The National Institute of Informatics has launched JAIRO (Japanese Institutional Repositories Online) in test mode. JAIRO allows federated searching of Japanese institutional repositories. It currently includes 84 repositories containing around 540,000 items.
The Repository Records Statistics (aka ircount) service has a new Web site, and it has expanded its coverage beyond the UK to include weekly record counts from digital repositories around the globe (beta mode).
The Association of Research Libraries has published the ARL Annual Salary Survey 2007–08.
Here's an excerpt from the press release:
The 2007–08 data show that ARL librarians’ salaries outperformed inflation for the fourth consecutive year. The combined median professional salary in US and Canadian ARL university libraries was $61,833—a 3.7% increase from the previous year. Over the same period, the Consumer Price Index rose 2.4% in the US and 2.5% in Canada.
The ARL Annual Salary Survey 2007–08 analyzes salary data from a number of different perspectives, including race, ethnicity, and gender. Minority librarians make up 14.1% of the professional staff in US ARL university libraries; the percentage of minorities in managerial or administrative positions is lower. Women comprise 69.4% of minority staff members.

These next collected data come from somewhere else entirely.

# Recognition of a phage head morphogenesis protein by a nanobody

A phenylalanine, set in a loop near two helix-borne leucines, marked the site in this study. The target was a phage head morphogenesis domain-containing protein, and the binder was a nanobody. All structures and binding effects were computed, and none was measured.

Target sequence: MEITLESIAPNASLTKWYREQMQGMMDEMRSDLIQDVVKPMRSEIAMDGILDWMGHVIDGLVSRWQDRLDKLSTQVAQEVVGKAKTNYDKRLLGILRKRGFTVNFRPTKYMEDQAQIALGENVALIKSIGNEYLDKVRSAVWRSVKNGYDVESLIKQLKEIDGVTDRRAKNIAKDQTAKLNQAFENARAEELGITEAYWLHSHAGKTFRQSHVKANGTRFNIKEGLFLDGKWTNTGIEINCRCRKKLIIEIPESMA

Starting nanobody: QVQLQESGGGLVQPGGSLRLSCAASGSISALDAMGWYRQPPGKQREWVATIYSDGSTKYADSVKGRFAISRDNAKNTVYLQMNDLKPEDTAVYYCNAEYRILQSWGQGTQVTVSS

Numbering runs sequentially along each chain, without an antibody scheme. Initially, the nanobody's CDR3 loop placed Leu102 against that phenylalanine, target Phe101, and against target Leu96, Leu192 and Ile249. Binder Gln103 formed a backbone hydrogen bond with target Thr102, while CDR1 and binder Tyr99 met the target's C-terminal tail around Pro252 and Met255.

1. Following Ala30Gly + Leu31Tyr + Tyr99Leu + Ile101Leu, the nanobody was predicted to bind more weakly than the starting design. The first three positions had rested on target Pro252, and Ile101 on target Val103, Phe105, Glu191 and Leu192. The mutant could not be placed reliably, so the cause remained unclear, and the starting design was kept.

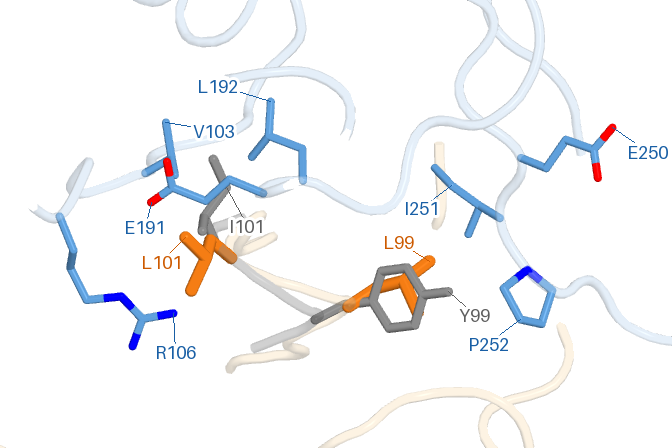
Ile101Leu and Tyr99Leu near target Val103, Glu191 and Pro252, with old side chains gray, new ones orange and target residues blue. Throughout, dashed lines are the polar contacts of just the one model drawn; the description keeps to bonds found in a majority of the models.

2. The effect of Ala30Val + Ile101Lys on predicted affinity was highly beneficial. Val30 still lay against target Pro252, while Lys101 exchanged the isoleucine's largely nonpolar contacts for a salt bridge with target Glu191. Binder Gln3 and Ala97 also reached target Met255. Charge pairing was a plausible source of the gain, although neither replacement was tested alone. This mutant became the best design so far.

Gender-based salary differentials persist in ARL libraries in 2007–08. The overall salary for women in the 113 ARL university libraries is 95.4% of that paid to men; this figure compares to 95.7% in 2006–07. While the data show a marked closure of the gender gap in ARL libraries over the long term—in 1980–81, women in ARL libraries were paid roughly 87% of what men were paid—the data also raise the possibility that the closure has peaked, and that a 5% gap between men’s and women’s salaries may persist.

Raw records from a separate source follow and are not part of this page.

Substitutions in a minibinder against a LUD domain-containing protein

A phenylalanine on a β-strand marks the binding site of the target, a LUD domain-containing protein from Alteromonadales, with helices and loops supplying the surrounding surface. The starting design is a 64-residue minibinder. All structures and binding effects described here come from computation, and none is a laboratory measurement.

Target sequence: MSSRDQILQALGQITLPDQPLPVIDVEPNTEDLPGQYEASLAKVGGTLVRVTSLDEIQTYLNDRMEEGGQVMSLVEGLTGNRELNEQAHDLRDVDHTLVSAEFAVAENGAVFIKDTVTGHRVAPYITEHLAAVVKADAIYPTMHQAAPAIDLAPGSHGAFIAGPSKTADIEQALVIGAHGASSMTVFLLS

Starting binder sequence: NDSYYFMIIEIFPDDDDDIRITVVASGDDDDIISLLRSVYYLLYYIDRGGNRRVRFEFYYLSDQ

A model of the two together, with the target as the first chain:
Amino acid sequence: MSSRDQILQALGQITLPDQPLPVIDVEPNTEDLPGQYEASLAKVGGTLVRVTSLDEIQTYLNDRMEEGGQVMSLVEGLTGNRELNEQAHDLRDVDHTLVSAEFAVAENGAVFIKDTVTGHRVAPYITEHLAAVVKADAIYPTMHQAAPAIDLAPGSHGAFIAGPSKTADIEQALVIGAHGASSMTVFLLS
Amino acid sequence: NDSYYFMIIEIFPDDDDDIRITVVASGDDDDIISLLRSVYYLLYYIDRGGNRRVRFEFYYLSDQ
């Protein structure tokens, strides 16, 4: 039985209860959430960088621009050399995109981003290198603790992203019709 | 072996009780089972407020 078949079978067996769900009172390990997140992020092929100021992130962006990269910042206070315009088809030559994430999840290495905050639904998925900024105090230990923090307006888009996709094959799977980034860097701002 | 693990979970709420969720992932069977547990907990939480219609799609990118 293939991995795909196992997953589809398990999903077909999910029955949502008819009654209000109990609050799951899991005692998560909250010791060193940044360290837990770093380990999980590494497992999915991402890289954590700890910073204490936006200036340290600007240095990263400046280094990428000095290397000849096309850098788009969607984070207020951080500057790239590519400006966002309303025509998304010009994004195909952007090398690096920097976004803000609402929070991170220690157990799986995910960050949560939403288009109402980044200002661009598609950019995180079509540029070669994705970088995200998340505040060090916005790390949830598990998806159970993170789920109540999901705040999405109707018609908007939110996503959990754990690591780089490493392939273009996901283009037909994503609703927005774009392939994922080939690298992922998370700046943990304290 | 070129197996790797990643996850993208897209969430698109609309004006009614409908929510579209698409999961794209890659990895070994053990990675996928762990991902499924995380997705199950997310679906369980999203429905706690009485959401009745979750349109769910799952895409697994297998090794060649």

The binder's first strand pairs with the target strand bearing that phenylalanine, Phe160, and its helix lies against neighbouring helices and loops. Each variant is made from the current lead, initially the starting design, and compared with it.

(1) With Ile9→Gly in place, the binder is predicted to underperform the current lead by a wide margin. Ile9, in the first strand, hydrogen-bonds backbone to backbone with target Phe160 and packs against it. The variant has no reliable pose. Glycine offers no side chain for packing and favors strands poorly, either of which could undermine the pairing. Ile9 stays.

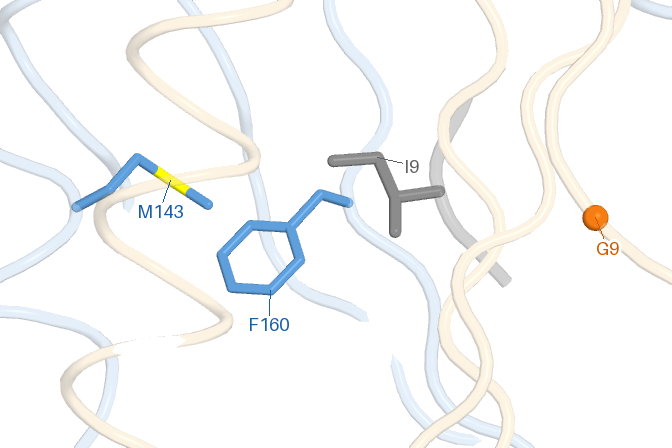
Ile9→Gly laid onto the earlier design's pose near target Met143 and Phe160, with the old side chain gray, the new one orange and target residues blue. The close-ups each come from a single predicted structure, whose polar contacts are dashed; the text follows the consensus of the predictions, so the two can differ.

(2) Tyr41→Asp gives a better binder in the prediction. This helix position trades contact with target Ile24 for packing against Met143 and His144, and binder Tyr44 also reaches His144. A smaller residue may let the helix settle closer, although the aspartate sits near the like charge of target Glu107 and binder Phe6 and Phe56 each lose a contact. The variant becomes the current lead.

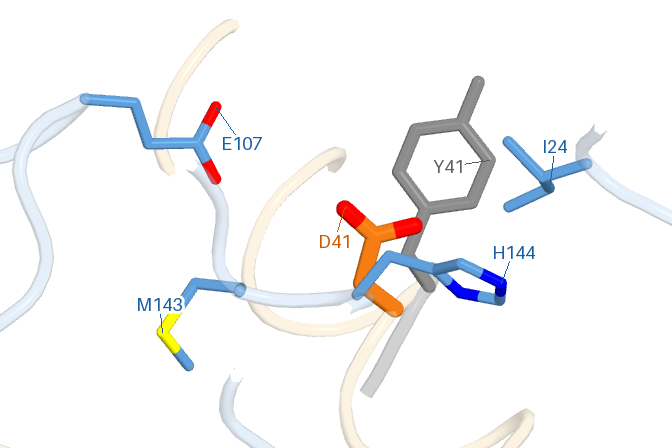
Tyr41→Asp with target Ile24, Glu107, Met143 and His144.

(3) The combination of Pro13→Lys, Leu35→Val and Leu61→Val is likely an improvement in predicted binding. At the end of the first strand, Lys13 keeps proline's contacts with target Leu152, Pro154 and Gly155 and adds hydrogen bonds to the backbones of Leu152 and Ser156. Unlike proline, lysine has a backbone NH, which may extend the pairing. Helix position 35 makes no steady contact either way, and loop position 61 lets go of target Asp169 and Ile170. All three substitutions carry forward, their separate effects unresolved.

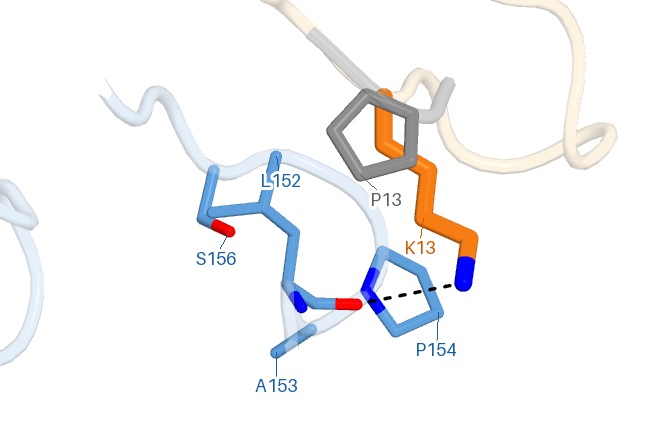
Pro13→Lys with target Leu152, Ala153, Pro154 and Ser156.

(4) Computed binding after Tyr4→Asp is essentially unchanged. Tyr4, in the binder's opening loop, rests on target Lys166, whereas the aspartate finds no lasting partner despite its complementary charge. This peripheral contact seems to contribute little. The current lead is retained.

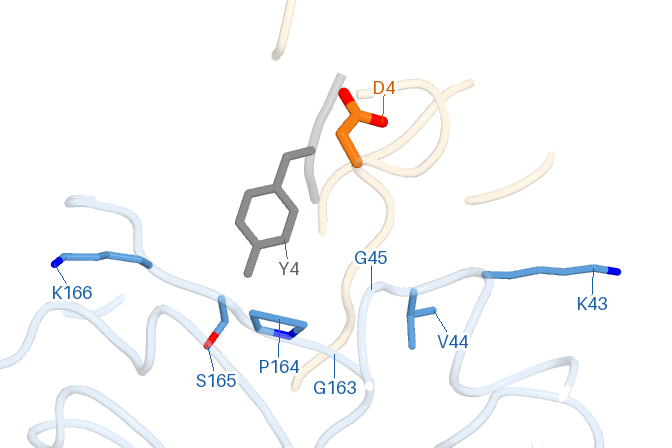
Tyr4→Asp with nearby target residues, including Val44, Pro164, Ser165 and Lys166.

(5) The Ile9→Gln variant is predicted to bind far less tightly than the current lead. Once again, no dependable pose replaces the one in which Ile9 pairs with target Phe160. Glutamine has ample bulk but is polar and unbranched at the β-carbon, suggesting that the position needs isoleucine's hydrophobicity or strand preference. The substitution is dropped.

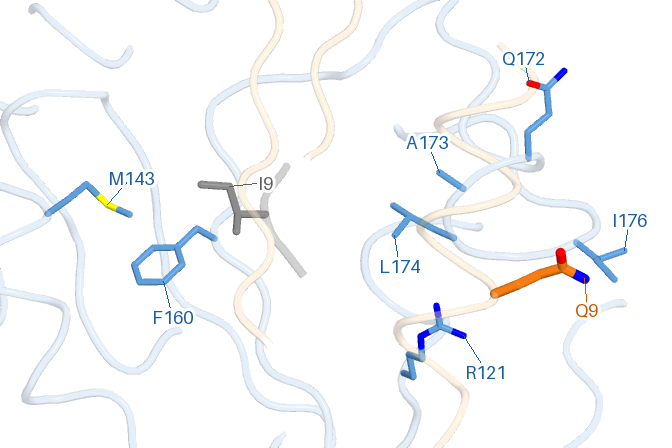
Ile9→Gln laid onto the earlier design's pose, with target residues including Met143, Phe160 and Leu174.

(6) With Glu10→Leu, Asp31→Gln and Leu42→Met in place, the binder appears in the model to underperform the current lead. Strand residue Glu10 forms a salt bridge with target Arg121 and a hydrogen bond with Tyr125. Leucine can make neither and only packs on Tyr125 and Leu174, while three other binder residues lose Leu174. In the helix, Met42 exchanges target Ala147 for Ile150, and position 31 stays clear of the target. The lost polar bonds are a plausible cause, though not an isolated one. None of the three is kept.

Catherine Mitchell, Acting Director of the eScholarship Publishing Group at the California Digital Library, has been named as the permanent occupant of that post. In this capacity, Mitchell is responsible for the eScholarship Repository, eScholarship Editions, the Mark Twain Project Online, and other ventures.
In her statement about the appointment, Laine Farley, CDL Interim Executive Director, said:
Catherine has held the position on an interim basis since November 2007. During that time, she has led the group to develop a new services-oriented vision and to launch an ambitious redesign of the eScholarship interface. She was also the project manager for the Mark Twain project which successfully launched last November. Catherine’s dedication, deep understanding of scholarly communication, publishing issues, and professionalism are admired by all of us who work with her.
Kevin Franklin, Executive Director of The Institute for Computing in Humanities, Arts and Social Science, has announced the creation of a new metablog (i.e., blog of blogs) called Planet Digital Humanities, Arts and Social Science (Planet DHASS).
DigitalKoans is among the blogs chosen for inclusion in Planet DHASS.
Presentations from ARROW's Repository Day meeting are now available. (Thanks to Open Access News.)
See the DigitalKoans post "Digital Repositories in Australia: Blog Reports on ARROW Repository Day" for links to Chris Rusbridge's posts about Repository Day.
A new study says that large doctoral institutions could face costs that "easily exceed half a million dollars annually" as they try to clamp down on illegal file sharing in order to comply with Section 488 of the Higher Education Opportunity Act of 2008.
The Campus Computing Project's The Campus Costs of P2P Compliance report details the findings of its July 2008 higher education compliance cost study, which included responses from 321 two-year and four-year institutions.